Sales consultant Myers Barnes thinks that creating that sense of urgency is key in moving the sales process along. Salespeople need to keep the flow in mind when trying to get a prospect off the dime and make that buying decision.

“A good presentation can turn a want into a need. Because once a person wants something, they need it – and the job is to get them to make a commitment now,” says Barnes. “One way to do that is to use reverse engineering, which means starting with the commitment and building backwards.

“For example, say a prospect wants an October delivery date. Factor in the steps that need to be done before the order can be shipped. Let the prospect know exactly when he has to commit to hit his goals,” says Barnes. “It takes time to place the order, go through credit, manufacture the products, and deliver them. In order to make all of this happen, the order needs to be signed off by a certain date…period.

“There are four things that all customers need to have answered before they will ever make a commitment,” says Barnes. “They are: Why should I buy this from you? Why should I buy from your company? Why should I buy your products?, and Why should I buy this today?

“All of these questions are important and the salesperson should have answers, especially for the fourth one that deals with urgency,” says Barnes. “If a salesperson doesn’t provide a compelling reason for a customer to buy at a certain time, it lets the customer completely off the hook and the sale can stall.”

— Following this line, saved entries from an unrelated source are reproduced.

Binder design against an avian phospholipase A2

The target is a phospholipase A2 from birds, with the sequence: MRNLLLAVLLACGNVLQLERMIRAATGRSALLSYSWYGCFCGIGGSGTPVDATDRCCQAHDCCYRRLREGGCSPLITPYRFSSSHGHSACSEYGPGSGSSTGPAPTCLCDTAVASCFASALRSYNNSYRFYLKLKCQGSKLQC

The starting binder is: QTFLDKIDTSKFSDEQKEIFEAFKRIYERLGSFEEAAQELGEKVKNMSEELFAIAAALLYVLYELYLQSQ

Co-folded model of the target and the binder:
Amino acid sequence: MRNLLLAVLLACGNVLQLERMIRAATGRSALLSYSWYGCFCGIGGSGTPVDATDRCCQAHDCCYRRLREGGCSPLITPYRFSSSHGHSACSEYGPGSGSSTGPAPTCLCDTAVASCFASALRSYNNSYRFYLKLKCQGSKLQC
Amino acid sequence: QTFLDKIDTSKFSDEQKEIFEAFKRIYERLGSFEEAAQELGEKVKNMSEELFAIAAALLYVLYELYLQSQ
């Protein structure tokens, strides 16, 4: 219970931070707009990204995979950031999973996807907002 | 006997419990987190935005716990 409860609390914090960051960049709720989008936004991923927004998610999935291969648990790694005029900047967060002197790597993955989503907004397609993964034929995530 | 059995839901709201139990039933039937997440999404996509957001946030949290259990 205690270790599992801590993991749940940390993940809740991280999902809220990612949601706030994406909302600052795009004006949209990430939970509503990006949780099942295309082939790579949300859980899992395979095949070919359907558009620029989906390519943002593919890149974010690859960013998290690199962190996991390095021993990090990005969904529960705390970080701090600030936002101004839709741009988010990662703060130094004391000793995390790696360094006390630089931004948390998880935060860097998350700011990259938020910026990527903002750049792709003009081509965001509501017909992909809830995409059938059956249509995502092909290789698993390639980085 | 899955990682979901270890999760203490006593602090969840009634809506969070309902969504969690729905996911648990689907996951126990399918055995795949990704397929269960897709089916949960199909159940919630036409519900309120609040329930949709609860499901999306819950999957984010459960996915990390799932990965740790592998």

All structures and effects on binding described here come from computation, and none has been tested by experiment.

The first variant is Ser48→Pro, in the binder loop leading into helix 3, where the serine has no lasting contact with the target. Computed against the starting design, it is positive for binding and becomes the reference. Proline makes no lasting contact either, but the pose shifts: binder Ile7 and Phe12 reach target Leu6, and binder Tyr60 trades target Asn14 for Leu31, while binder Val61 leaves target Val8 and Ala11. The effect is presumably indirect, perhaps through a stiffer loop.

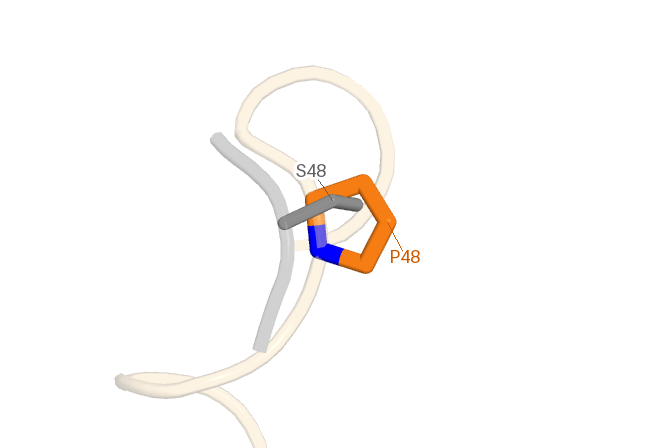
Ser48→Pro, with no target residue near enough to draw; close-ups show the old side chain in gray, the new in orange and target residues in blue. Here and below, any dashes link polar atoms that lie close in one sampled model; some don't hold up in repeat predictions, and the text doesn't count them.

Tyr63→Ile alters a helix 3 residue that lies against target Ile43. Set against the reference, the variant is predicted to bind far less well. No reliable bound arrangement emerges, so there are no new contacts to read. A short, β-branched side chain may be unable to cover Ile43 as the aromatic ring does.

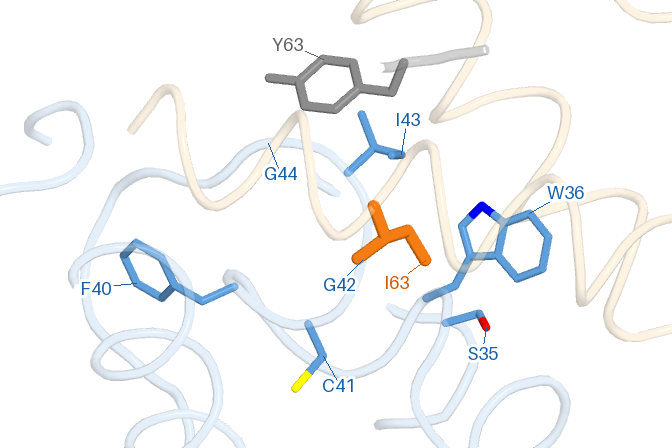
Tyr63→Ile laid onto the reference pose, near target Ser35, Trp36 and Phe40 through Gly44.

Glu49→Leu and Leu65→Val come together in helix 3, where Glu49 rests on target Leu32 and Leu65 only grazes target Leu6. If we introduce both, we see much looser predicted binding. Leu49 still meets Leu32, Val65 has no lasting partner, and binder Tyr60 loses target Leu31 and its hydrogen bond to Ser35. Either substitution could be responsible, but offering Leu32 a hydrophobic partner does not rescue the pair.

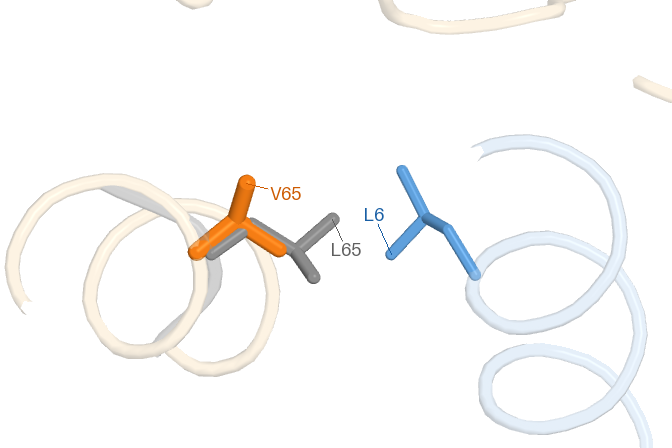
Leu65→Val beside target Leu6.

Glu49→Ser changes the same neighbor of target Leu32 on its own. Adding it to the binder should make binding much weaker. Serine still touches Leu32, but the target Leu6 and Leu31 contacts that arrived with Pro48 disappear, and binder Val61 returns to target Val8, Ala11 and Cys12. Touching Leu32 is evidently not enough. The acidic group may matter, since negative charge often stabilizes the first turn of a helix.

Barnes also believes that part of the reason buyers hesitate to make a commitment is that salespeople don’t have a sales strategy in place to continuously move the buyer forward and just don’t know how to handle objections or close prospects.

“Salespeople need to have a strong, well-planned presentation and know how they want that specific sale to progress,” says Barnes. “Customers need to be led. Once a customer starts making decisions in the sales process, the salesperson has lost control and now the customer is calling the shots.

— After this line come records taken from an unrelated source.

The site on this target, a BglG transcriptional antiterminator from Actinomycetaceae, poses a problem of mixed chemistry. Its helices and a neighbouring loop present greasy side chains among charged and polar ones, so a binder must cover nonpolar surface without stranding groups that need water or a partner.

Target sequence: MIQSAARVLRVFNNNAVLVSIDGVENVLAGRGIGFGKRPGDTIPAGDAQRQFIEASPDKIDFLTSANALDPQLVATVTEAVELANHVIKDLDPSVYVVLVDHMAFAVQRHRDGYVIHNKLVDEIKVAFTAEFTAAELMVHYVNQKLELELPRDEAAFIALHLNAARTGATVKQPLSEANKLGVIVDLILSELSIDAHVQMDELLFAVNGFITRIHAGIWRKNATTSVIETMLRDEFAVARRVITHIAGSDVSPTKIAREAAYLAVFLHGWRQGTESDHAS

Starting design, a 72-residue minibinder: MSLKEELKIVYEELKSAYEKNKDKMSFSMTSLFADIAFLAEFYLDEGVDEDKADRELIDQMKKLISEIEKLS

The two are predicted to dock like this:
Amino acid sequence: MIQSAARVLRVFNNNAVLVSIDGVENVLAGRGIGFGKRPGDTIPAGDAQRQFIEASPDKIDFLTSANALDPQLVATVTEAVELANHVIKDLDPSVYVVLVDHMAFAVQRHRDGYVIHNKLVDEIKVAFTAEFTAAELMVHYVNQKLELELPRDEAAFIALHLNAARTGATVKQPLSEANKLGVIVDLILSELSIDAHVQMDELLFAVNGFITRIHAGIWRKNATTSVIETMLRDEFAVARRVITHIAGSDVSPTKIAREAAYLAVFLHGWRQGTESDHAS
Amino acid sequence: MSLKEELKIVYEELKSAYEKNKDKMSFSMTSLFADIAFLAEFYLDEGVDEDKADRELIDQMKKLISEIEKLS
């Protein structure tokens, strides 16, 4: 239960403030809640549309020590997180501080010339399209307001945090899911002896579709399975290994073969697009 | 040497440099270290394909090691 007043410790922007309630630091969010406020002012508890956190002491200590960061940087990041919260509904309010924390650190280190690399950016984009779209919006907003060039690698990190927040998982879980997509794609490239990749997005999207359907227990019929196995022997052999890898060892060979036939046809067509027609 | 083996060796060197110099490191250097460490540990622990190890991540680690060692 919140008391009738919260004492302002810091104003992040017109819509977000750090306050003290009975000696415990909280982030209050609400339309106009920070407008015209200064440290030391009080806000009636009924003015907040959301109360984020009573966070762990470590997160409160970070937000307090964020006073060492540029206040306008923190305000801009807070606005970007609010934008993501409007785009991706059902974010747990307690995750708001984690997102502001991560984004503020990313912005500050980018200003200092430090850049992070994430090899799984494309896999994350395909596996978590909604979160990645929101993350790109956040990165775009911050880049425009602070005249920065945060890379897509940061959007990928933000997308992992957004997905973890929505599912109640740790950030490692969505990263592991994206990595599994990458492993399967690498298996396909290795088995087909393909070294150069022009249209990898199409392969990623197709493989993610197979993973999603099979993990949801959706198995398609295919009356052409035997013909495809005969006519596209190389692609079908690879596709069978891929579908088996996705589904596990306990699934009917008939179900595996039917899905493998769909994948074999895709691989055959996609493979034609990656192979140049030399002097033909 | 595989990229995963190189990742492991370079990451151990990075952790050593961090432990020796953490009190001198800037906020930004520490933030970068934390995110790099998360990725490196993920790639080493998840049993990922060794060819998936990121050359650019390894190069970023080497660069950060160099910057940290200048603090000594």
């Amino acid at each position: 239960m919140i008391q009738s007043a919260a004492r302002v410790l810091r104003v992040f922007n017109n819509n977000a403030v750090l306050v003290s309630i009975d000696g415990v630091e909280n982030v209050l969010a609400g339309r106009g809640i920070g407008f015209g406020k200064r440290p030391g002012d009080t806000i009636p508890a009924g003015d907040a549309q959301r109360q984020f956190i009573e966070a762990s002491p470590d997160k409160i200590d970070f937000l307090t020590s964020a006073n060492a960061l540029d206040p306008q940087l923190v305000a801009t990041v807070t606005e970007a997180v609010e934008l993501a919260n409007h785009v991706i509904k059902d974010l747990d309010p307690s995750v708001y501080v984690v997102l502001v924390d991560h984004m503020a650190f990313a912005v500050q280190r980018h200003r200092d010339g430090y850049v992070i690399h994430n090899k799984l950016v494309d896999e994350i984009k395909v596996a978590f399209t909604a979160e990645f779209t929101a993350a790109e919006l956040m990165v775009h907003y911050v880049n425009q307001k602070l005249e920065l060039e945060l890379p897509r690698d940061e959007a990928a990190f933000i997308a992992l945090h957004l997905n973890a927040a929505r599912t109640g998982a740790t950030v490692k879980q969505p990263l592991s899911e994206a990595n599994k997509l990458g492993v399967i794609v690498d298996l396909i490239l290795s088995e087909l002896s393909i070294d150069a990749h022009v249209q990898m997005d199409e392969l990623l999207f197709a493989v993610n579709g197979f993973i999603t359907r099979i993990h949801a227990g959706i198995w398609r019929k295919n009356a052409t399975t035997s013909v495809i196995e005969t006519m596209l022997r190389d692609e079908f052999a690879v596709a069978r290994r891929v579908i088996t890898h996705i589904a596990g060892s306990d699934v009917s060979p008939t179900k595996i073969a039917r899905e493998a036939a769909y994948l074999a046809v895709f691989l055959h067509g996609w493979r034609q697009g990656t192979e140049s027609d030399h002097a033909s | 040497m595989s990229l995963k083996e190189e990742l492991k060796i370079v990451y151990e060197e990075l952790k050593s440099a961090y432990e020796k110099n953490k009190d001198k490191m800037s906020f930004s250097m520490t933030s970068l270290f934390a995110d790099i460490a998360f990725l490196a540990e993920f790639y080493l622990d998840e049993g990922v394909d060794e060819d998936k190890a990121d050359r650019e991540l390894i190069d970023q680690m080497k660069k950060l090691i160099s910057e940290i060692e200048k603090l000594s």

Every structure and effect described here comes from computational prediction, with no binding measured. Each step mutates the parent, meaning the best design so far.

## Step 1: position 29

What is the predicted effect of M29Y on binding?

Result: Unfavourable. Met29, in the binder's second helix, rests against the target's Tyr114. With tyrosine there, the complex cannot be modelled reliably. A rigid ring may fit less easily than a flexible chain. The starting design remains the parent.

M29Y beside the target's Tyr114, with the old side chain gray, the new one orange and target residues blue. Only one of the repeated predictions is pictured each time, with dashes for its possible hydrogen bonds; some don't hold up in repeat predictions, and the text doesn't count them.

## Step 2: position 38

“Remember, every great general who won battles had already won them before he arrived on the battlefield,” adds Barnes.

“Salespeople need to develop their own list of common objections and pre-plan responses,” says Barnes. “How can you overcome an objection if you don’t have preplanned responses and a selling strategy?

“It’s estimated that, depending on the industry, between 60 percent and 85 percent of all transactions aren’t really closed by salespeople,” says Barnes. “Salespeople think that they’re closing but they aren’t. For example, if a salesperson gives a presentation and then turns to the prospect and asks what they think, they’ve lost ownership of the sale to the customer and now they are order takers instead of order makers,” notes Barnes.

“Furthermore, they are imprinting on the buyer that maybe there is something else they should think about,” says Barnes. He can’t stress the closing part of a sales scenario enough and urges salespeople to be prepared.

“All professional salespeople have at least seven to nine strong closes they have rehearsed and know frontwards and backwards,” says Barnes. “Closing itself is a logical conclusion to a sales presentation. If you’ve qualified the prospect, uncovered needs and wants, made a good presentation, handled objections, and answered questions, the act of closing is a natural conclusion. But the closing questions still need to be asked.”

How patient should a salesperson be when dealing with a hesitant prospect? “The economists would say that it’s time to give up when the expected value of the sale drops below the cost of the effort,” says Zoltners. “It’s like the game of tennis. There are players who, if they’re down five games in the first set, decide to forget about it and concentrate on the next set. Then there are players who are going to play every point to the max.

“Personally, I don’t believe salespeople should ever give up,” says Zoltners.